Troisième remarque : la question de notre compétence technique. Les quarante membres de notre compagnie ne sont pas des spécialistes de la langue, e ne sont pas des lexicographes, ce ne sont pas des grammairiens, cela peut arriver mais ce n’est pas nécessaire, ce n’est même pas d’ailleurs spécifié. Ce sont des femmes et des hommes qui sont élus, cooptés pour leur compétence, pour leur créativité et l’utilisation de langue. Alors certains sont des écrivains, d’autres peuvent être de grands scientifiques qui ont aussi contribué à la langue dans le domaine scientifique, il y a des juristes, il peut y avoir des militaires, il peut y avoir des religieux, on a un évêque par exemple et dans certaines périodes de l’histoire il y en a eu beaucoup plus. Bref ce ne sont pas des spécialistes au sens strict de la langue, ce ne sont pas des universitaires lexicographes. Notre dictionnaire comme il a été dit est un dictionnaire d’usage. Ce n’est pas un dictionnaire encyclopédique, ce n’est pas un dictionnaire de spécialisation. Nous ne devons pas décrire tous les mots qui par exemple s’attacheraient à la biologie ou à. l’informatique ou à la science. C’est ce que l’on appelait au XVIIIe siècle l’honnête homme c’est-à-dire le personnage virtuel cultivé dans ce qu’il a à savoir et dans les mots qu’il utilise. C’est ça qui nous intéresse. Il y a par exemple des mots de la physique ou de la biologie qui peuvent finalement entrer dans cette catégorie, par exemple le mot prion, pour certains virus, comme pour la maladie de la vache folle. Le prion est un mot que vous pouvez trouver dans des magazines courants, donc le prion n’est plus considéré comme un mot encyclopédique c’est un mot d’usage et dont nous avons l’utilité.
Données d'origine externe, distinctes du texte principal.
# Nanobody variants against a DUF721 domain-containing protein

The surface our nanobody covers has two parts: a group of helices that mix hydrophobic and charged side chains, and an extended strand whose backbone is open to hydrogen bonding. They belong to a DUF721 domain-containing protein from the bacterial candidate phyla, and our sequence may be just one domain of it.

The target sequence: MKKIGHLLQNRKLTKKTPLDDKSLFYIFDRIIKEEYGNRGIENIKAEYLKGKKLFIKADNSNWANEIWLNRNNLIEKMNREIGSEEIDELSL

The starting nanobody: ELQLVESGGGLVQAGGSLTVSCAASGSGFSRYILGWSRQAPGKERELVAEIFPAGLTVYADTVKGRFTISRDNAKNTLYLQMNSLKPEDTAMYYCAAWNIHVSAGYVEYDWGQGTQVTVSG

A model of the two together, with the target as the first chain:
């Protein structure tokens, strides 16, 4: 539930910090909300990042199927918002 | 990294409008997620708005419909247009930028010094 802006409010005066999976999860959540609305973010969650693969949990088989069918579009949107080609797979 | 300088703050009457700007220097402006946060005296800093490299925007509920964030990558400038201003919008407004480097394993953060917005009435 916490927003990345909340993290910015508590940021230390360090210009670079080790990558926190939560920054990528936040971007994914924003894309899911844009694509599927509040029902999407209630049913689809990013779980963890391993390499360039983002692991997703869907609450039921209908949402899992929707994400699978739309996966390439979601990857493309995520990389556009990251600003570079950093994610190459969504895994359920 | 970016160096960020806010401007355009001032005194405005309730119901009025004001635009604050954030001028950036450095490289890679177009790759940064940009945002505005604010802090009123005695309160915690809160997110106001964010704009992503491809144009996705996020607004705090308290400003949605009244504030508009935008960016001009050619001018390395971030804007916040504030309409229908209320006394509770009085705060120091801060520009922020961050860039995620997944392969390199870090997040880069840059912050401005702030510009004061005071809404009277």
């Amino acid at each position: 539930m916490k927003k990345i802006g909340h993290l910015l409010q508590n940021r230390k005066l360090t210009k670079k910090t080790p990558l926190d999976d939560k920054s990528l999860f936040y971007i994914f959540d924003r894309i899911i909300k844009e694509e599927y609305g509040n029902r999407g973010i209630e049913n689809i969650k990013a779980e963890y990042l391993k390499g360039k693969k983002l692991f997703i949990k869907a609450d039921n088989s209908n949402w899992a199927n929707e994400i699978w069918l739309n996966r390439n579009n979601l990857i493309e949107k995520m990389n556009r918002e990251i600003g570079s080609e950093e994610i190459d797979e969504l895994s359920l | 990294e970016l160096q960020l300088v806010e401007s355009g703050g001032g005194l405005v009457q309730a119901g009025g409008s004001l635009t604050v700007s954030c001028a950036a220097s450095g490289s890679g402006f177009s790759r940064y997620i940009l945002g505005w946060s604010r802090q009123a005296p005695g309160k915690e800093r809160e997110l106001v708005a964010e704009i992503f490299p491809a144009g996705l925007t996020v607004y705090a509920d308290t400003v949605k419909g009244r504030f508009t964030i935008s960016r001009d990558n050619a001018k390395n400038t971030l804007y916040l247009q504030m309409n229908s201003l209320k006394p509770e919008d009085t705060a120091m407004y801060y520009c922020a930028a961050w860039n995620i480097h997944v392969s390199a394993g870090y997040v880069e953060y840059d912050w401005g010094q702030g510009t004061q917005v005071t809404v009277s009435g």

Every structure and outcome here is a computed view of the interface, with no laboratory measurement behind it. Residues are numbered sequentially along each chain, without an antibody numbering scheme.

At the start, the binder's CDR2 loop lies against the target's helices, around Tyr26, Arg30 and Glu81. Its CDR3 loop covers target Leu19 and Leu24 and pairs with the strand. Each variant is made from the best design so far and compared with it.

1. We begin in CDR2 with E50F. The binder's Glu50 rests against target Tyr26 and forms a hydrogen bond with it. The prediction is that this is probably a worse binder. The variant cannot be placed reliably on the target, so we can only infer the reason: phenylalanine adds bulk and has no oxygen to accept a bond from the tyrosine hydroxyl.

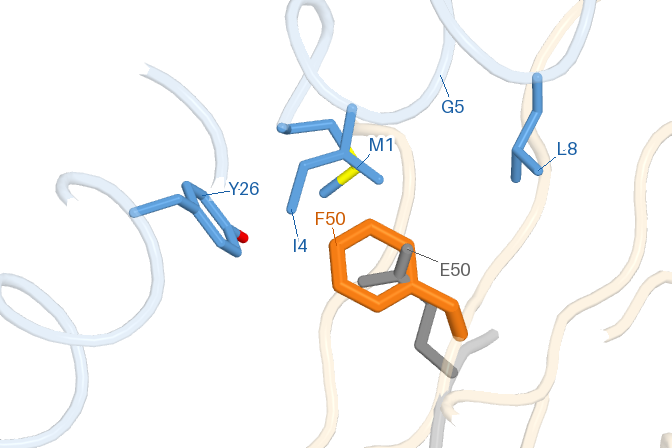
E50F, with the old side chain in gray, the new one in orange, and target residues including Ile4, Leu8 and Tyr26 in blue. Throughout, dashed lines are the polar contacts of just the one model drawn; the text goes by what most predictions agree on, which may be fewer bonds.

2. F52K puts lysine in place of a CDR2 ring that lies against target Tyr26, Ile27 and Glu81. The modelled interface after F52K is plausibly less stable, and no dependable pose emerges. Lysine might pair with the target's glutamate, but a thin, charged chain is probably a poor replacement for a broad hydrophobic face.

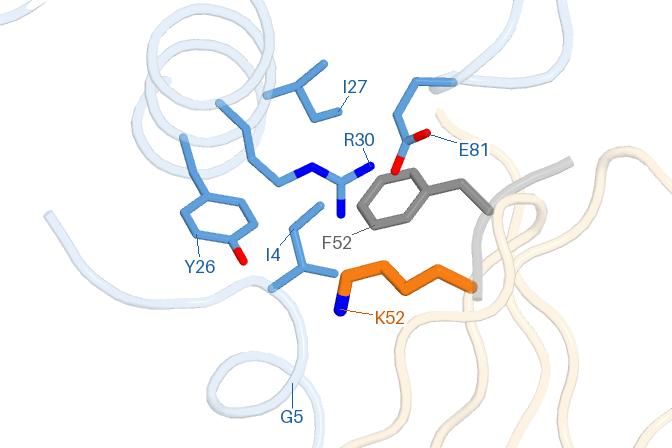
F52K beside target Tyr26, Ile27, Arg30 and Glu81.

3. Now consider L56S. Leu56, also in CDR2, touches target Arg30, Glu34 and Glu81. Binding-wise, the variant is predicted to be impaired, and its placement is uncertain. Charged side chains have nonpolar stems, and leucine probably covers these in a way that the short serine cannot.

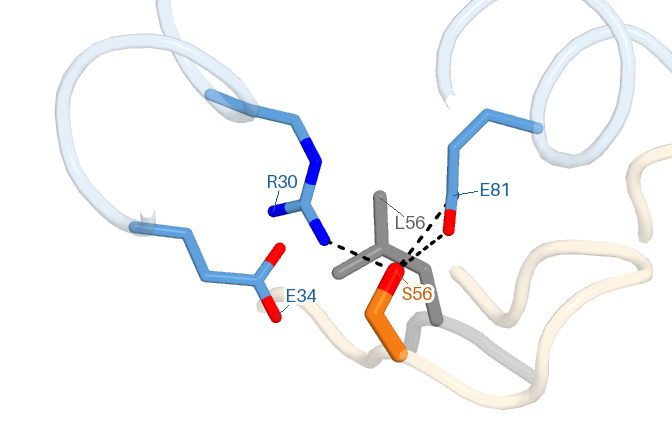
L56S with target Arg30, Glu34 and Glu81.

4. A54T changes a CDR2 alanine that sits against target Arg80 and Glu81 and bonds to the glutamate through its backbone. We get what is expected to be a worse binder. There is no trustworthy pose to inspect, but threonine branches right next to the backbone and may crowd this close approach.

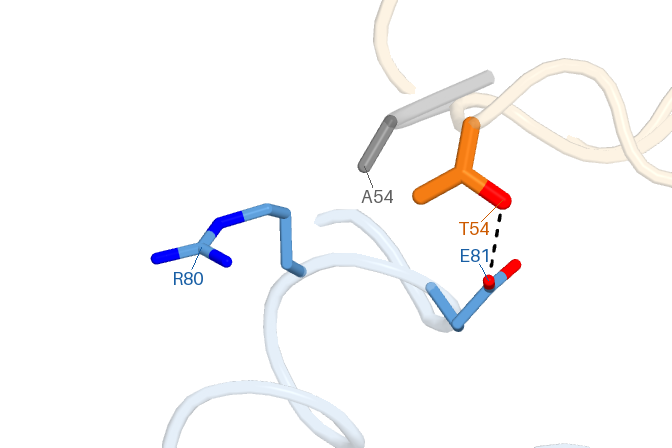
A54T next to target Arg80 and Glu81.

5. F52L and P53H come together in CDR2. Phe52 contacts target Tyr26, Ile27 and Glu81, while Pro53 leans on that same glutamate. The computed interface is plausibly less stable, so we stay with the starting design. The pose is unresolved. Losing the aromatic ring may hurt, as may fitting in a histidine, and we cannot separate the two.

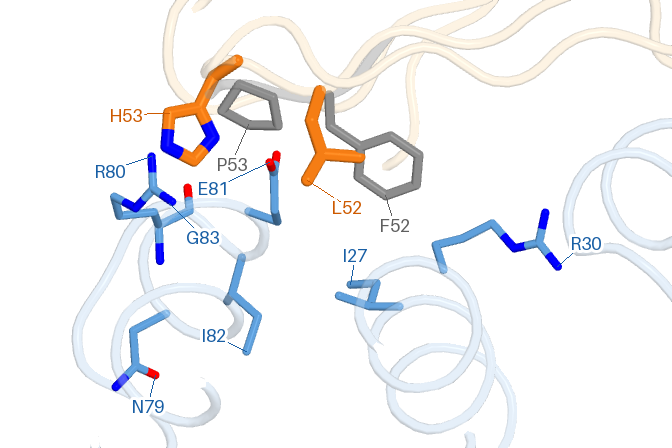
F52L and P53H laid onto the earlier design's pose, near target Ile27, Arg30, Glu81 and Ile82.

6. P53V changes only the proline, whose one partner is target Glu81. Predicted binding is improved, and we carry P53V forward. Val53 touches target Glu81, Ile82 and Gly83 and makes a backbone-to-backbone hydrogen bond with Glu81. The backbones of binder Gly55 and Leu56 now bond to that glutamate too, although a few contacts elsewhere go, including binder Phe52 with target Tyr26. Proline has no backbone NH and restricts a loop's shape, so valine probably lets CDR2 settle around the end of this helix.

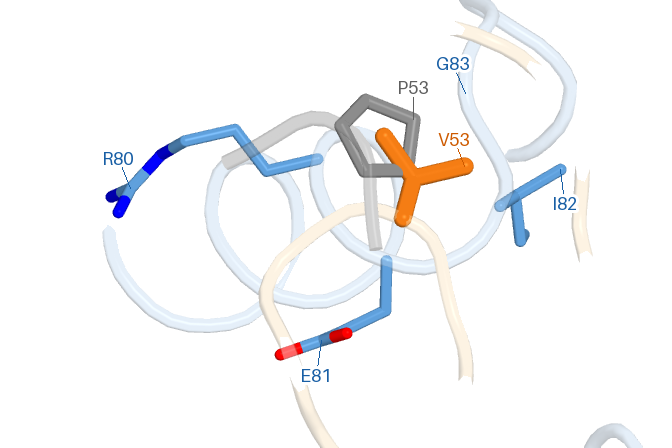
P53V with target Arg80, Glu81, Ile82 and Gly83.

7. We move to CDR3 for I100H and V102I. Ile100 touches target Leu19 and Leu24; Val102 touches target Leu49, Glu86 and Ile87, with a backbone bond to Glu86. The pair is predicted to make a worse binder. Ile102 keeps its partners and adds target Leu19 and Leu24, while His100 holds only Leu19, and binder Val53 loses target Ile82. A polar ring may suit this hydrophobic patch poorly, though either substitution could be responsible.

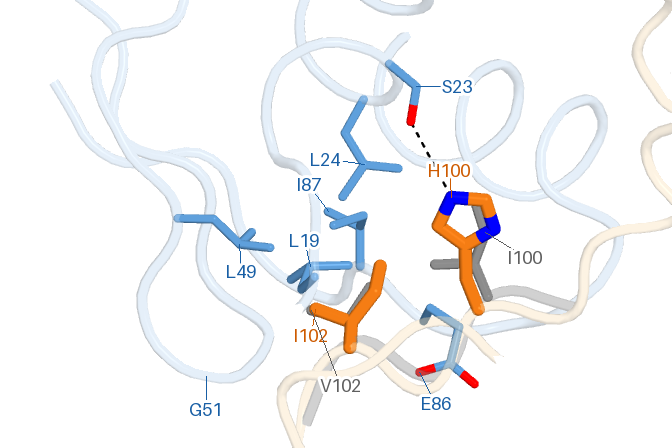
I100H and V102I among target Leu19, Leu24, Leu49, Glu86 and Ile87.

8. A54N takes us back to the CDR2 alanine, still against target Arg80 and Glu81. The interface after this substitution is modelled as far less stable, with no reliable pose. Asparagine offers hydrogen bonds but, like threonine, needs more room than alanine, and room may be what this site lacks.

La dernière remarque que je voudrais faire concerne les dictionnaires, parce qu’il y a le nôtre, mais enfin il y en a beaucoup d’autres et ils ont chacun leur approche. Le nôtre n’est pas contraignant, il n’est pas obligatoire. Nous ne sommes pas un organe de police de la langue. Nous proposons un usage, nous proposons des définitions, mais nous ne les imposons pas. Surtout ce qui est le plus important que tout, je crois, dans le dictionnaire de l’Académie, et c’est ce qui nous prend du temps d’ailleurs, c’est qu’il faut nettoyer la langue, le dictionnaire, de tout ce qui n’est plus utilisé. Ceci fait une grande différence avec les dictionnaires notamment anglais, le Oxford Dictionnary, par exemple, qui est le dictionnaire anglais que l’on pourrait considérer comme notre équivalent et qui utilise absolument tous les mots anglais. Nous, on va considérer que le mot doit avoir une certaine généralité dans son utilisation, qu’il soit parlé par un groupe suffisamment large, de façon suffisamment ancienne, de façon suffisamment régulière, donc nous avons un dictionnaire vivant. Evidemment si on fait ce combat de coqs qui consiste à dire combien on a de mots dans notre langue, nous sommes perdants. Nous avons beaucoup moins de mots que les Anglais parce que nous n’avons plus que des mots utiles et vivants.